October 11, 2019 | MRO
When sourcing motors, the untrained eye might be tempted to go for the one that costs the least. However, procurement pros know that the purchase cost is a very small factor and constitutes less than 3% of the total life-cycle cost of a motor. As the purchase cost constitutes such a minimal percentage in the total cost of ownership, a lower purchase cost will have a nominal effect on the total cost of ownership of a motor. Therefore, it is necessary to consider the total cost of energy. The cost of running a motor is between 70% to 90% of the total life-cycle cost of a motor and is based on the price of power per kilowatt-hour.

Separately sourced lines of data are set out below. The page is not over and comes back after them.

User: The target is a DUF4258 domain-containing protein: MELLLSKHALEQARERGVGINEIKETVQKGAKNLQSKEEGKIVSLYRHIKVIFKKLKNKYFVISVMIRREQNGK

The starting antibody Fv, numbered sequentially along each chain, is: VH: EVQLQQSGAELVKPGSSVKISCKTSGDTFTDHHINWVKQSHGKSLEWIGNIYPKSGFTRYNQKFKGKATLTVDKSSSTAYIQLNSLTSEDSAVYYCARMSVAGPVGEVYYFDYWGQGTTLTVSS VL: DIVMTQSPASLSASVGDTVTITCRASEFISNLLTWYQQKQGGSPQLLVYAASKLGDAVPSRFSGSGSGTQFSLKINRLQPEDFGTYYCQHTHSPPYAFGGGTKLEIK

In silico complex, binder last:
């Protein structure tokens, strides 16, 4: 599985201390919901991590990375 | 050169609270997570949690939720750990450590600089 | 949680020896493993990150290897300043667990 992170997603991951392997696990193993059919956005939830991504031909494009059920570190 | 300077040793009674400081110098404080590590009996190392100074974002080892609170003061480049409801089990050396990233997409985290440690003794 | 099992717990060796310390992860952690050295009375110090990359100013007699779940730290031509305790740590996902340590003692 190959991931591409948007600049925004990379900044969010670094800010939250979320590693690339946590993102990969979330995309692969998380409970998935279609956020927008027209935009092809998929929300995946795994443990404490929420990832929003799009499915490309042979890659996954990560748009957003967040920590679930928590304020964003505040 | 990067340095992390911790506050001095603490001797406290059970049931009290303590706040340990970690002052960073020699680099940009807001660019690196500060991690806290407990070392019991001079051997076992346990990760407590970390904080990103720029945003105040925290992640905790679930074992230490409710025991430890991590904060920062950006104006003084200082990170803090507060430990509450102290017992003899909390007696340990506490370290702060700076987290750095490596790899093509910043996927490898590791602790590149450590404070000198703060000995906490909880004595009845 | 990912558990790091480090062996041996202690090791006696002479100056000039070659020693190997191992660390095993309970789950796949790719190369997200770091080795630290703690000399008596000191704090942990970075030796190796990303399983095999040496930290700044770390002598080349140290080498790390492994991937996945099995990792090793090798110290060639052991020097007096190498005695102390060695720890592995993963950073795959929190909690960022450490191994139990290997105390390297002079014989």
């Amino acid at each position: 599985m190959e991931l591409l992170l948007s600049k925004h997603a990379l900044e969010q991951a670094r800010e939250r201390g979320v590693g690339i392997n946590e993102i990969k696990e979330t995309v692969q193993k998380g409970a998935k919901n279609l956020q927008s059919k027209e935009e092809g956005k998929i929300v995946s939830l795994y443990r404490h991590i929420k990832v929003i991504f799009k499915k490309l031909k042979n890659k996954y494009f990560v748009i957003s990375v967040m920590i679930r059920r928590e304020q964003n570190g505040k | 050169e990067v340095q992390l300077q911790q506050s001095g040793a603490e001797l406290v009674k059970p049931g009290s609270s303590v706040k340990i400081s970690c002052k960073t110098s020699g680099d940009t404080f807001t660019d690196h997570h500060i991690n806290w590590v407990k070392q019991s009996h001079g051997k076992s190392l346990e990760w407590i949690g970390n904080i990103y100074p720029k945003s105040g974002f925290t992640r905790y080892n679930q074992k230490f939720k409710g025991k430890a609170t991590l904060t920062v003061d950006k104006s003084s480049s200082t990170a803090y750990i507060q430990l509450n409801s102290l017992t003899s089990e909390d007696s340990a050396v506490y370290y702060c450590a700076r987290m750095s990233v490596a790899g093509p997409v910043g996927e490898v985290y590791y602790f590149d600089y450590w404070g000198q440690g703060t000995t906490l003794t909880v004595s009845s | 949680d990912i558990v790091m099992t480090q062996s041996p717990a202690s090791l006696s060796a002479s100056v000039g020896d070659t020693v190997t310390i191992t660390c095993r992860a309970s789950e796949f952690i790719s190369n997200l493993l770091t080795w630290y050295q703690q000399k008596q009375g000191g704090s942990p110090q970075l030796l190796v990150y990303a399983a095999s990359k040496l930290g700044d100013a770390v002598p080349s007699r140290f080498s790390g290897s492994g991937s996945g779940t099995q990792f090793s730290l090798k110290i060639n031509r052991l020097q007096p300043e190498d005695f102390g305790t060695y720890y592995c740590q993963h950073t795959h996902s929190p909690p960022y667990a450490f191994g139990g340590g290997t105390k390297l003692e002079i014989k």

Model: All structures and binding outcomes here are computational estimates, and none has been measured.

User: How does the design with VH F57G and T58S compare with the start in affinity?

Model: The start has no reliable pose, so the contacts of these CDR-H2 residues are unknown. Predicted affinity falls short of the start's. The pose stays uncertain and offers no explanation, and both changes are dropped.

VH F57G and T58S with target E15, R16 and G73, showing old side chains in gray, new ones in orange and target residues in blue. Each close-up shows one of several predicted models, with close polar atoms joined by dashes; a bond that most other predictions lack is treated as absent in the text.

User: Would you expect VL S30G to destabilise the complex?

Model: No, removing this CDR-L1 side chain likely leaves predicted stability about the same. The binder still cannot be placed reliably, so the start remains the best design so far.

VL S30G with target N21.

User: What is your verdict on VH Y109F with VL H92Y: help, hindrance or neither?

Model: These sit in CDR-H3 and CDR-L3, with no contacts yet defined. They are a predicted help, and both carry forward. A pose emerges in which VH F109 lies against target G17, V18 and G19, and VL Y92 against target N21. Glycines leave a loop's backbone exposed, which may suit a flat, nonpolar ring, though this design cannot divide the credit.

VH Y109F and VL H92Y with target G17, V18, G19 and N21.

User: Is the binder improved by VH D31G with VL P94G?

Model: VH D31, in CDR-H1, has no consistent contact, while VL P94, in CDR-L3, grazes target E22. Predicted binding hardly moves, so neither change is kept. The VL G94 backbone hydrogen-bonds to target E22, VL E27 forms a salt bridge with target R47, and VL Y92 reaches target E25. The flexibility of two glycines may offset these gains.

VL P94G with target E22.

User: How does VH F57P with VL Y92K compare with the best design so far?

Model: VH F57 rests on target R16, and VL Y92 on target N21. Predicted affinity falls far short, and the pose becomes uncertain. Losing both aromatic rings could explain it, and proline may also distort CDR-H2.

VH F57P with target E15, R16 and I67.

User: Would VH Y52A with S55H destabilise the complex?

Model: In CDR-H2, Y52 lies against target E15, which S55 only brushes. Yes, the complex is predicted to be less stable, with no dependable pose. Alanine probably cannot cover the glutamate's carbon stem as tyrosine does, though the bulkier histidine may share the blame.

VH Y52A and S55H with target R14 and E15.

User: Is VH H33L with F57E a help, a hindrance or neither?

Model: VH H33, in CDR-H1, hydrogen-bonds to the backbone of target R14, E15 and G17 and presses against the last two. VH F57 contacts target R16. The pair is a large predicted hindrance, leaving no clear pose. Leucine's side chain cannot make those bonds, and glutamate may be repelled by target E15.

Energy consumption has a significant contribution to the life cycle cost of an electric motor. The average life of an electric motor is 20 years, during which the energy consumption of the motor covers approximately 90% of the total life-cycle cost. The efficiency of an electric motor is the ratio of mechanical power delivered by the motor to the electric power supplied to the motor. Energy-efficient motors use less electricity, do not produce as much heat and often last longer than standard motors.

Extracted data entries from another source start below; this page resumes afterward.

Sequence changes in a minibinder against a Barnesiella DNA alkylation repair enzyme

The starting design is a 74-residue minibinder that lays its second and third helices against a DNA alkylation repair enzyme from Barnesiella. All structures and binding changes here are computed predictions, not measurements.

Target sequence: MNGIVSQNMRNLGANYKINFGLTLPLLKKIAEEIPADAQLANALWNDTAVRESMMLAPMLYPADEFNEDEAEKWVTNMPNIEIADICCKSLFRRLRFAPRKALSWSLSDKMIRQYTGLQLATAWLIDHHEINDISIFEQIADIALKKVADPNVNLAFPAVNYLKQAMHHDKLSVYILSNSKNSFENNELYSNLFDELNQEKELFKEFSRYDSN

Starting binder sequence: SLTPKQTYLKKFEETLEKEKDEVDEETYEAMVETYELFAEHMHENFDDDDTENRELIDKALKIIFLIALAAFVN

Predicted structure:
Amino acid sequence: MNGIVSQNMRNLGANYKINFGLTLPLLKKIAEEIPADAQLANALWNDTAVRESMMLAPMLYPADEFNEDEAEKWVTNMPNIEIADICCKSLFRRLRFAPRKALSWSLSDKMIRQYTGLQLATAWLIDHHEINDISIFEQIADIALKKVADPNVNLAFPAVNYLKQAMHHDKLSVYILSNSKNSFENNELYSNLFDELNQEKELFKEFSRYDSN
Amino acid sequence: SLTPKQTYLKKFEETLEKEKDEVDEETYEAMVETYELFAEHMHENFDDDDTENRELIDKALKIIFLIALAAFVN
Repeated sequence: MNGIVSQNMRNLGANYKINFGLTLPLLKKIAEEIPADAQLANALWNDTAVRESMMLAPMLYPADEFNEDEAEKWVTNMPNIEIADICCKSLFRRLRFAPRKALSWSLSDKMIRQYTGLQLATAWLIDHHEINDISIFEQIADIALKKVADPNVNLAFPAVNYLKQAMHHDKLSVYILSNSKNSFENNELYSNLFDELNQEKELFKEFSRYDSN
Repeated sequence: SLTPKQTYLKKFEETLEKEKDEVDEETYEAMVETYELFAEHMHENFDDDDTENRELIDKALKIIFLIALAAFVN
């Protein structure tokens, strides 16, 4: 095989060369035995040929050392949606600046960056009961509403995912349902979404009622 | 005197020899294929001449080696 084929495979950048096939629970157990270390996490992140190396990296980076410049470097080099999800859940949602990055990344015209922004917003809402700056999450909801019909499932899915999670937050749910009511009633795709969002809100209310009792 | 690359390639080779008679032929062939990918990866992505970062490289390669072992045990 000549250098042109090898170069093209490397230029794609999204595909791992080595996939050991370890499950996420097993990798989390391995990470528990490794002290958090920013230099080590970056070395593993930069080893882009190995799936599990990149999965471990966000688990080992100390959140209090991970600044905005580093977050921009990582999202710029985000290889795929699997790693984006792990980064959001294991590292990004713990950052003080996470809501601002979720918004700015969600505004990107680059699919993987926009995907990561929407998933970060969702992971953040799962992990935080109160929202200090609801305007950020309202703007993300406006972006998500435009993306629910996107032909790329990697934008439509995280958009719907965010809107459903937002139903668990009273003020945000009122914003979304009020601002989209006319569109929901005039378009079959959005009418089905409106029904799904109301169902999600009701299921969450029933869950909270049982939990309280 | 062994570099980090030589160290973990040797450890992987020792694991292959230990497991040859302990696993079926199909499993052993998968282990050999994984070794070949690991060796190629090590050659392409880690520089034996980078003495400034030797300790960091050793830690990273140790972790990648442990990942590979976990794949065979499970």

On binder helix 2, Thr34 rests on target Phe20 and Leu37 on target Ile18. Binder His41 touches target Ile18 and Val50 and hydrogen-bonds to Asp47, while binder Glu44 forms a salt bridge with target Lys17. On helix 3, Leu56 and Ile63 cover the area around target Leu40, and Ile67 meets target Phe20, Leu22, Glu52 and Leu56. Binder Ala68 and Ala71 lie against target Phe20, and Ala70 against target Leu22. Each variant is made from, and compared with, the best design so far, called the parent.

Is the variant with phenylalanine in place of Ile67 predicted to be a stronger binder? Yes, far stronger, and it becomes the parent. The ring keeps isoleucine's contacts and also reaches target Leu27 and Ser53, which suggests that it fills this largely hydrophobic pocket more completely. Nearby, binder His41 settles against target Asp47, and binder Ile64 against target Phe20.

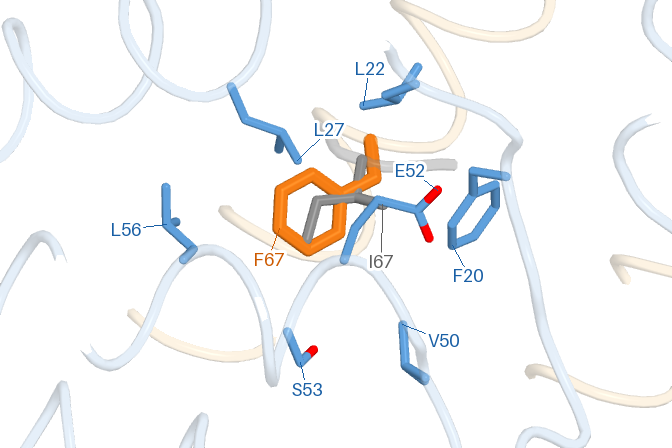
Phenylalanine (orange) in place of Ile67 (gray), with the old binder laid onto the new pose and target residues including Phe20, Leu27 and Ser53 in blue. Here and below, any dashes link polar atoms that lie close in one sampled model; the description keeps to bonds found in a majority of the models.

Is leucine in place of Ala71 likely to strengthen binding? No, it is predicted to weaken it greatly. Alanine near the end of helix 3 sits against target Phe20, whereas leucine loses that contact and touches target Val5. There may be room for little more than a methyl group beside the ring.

High Power Consumption and Pollution: True Costs of an Inefficient Motor
According to a recent study by the International Energy Agency (IEA), electric motors are responsible for 53% of global electricity use — or 10,500 TWh per year — and emit a total of 6,800 metrics tons of carbon dioxide. Countries such as Australia, Brazil, Canada, China, India and Mexico — who together represent around 81% of global electricity consumed by electric motors — are working to change their market with regulations and policies that support the enhanced use of energy-efficient electric motors. A transition to energy-efficient motor systems would reduce the global electricity demand for electric motors by around 20% to 30% by 2030, depending on the adoption and implementation of energy-efficient practices and environmental policies globally.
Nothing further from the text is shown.